Fundamentação jurídica do acórdão


1 Por petição apresentada na Secretaria do Tribunal de Justiça em 16 de Junho de 2000, a República Federal da Alemanha pediu, nos termos do artigo 230._ CE, a anulação da Decisão 2001/272/CE da Comissão, de 14 de Março de 2000, relativa à nova demarcação das zonas assistidas da Alemanha no quadro do regime comum «Melhoria das estruturas económicas regionais» para o período entre 1 de Janeiro de 2000 e 31 de Dezembro de 2003 - Alemanha Ocidental e cidade de Berlim (JO 2001, L 97, p. 27, a seguir «decisão recorrida»), uma vez que só considerou compatíveis com o mercado comum os auxílios regionais que diziam respeito às zonas correspondentes a 17,73% da população alemã.

As disposições comunitárias

2 O artigo 92._ do Tratado CE (que passou, após alteração, a artigo 87._ CE) diz respeito aos auxílios concedidos pelos Estados.
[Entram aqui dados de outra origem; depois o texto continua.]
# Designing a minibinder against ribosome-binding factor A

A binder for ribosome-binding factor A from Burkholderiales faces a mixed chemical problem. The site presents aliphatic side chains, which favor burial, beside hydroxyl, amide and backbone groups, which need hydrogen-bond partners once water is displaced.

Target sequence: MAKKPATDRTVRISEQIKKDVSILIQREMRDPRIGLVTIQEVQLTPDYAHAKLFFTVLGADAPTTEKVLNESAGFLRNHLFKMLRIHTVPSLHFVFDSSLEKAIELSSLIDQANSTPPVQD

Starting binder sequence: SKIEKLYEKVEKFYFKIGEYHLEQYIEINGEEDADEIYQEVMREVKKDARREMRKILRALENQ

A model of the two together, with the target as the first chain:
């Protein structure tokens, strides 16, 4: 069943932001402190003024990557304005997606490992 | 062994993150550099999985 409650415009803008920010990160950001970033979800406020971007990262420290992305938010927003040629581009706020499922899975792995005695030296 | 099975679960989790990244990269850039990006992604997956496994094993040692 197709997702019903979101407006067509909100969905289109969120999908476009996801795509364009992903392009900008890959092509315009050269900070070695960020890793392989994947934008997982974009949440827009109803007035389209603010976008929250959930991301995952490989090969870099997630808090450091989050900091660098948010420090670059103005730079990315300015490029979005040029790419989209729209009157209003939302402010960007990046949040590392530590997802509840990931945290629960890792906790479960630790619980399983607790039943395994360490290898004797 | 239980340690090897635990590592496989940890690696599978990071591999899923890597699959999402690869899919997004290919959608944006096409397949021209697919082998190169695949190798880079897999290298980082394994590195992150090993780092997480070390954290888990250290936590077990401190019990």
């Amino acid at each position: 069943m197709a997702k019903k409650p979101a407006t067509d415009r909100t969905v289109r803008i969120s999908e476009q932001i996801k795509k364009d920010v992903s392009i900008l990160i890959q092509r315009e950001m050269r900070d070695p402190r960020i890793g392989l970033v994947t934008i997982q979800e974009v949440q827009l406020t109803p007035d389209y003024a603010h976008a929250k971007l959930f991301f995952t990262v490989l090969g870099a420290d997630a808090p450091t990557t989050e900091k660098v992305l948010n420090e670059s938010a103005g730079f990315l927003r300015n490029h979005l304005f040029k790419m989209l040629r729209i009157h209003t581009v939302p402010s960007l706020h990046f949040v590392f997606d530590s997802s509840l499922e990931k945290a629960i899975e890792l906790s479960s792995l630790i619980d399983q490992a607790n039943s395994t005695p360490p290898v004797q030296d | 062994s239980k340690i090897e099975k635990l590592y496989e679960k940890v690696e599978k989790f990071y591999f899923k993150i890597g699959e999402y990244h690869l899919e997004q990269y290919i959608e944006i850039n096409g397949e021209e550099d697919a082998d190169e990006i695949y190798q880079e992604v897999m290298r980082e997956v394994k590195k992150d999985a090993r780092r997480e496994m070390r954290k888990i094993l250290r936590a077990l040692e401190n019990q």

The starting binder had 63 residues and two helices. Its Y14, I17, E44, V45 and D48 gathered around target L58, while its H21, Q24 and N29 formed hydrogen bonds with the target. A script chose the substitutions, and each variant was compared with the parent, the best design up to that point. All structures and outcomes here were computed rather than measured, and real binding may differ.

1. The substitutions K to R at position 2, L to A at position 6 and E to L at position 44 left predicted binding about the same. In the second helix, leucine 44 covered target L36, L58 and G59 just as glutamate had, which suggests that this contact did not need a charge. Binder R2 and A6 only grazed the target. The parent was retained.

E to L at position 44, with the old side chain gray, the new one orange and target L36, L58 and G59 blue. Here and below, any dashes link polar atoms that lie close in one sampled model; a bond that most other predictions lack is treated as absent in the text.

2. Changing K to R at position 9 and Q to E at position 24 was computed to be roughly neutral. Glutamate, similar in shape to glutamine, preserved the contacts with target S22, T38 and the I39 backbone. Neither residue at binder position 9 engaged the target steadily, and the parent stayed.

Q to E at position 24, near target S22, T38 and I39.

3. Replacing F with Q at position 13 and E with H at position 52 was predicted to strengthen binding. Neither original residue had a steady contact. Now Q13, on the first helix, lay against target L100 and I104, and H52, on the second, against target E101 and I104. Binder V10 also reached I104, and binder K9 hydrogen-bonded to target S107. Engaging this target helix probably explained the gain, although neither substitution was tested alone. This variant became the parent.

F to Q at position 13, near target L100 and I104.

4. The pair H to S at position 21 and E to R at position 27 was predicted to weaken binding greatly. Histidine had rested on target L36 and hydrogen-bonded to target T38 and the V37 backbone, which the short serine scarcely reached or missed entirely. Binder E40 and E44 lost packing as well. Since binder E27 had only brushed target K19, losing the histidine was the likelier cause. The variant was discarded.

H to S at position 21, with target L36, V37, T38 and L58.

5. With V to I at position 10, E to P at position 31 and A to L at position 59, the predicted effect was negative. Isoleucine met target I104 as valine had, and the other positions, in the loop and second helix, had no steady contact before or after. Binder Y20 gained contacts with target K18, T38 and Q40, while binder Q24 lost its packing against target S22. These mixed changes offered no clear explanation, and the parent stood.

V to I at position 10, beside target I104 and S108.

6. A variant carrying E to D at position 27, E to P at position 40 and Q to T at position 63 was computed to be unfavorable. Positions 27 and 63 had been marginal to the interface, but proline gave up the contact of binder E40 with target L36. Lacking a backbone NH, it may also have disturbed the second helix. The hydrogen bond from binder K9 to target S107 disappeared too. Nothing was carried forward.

Dispõe o seguinte no n._ 3, alíneas a) e c), primeiro período, cujo texto é idêntico ao do artigo 87._, n._ 3, alíneas a) e c), CE:

«Podem ser considerados compatíveis com o mercado comum:

a) Os auxílios destinados a promover o desenvolvimento económico de regiões em que o nível de vida seja anormalmente baixo ou em que exista grave situação de subemprego.

[...]

c) Os auxílios destinados a facilitar o desenvolvimento de certas actividades ou regiões económicas, quando não alterem as condições das trocas comerciais de maneira que contrariem o interesse comum.»

3 O artigo 93._ do Tratado CE (actual artigo 88._ CE) prevê, no n._ 1, cujo texto é idêntico ao do artigo 88._, n._ 1, CE:

«A Comissão procederá, em cooperação com os Estados-Membros, ao exame permanente dos regimes de auxílios existentes nesses Estados. A Comissão proporá também aos Estados-Membros as medidas adequadas, que sejam exigidas pelo desenvolvimento progressivo ou pelo funcionamento do mercado comum.»

4 A Comissão adoptou, em 16 de Dezembro de 1997, as orientações relativas aos auxílios estatais com finalidade regional (JO 1998, C 74, p. 9, a seguir «orientações relativas aos auxílios regionais»), elaboradas em colaboração com os Estados-Membros. Estas precisam, no anexo III, a metodologia que é utilizada para determinar o limite máximo de população das regiões que podem beneficiar de tais auxílios.

5 A nível comunitário, a Comissão fixa um limite máximo global de cobertura deste tipo de auxílios, expresso em termos de população, que é posteriormente repartido entre os Estados-Membros. Para cada Estado é fixada assim uma percentagem máxima de população elegível.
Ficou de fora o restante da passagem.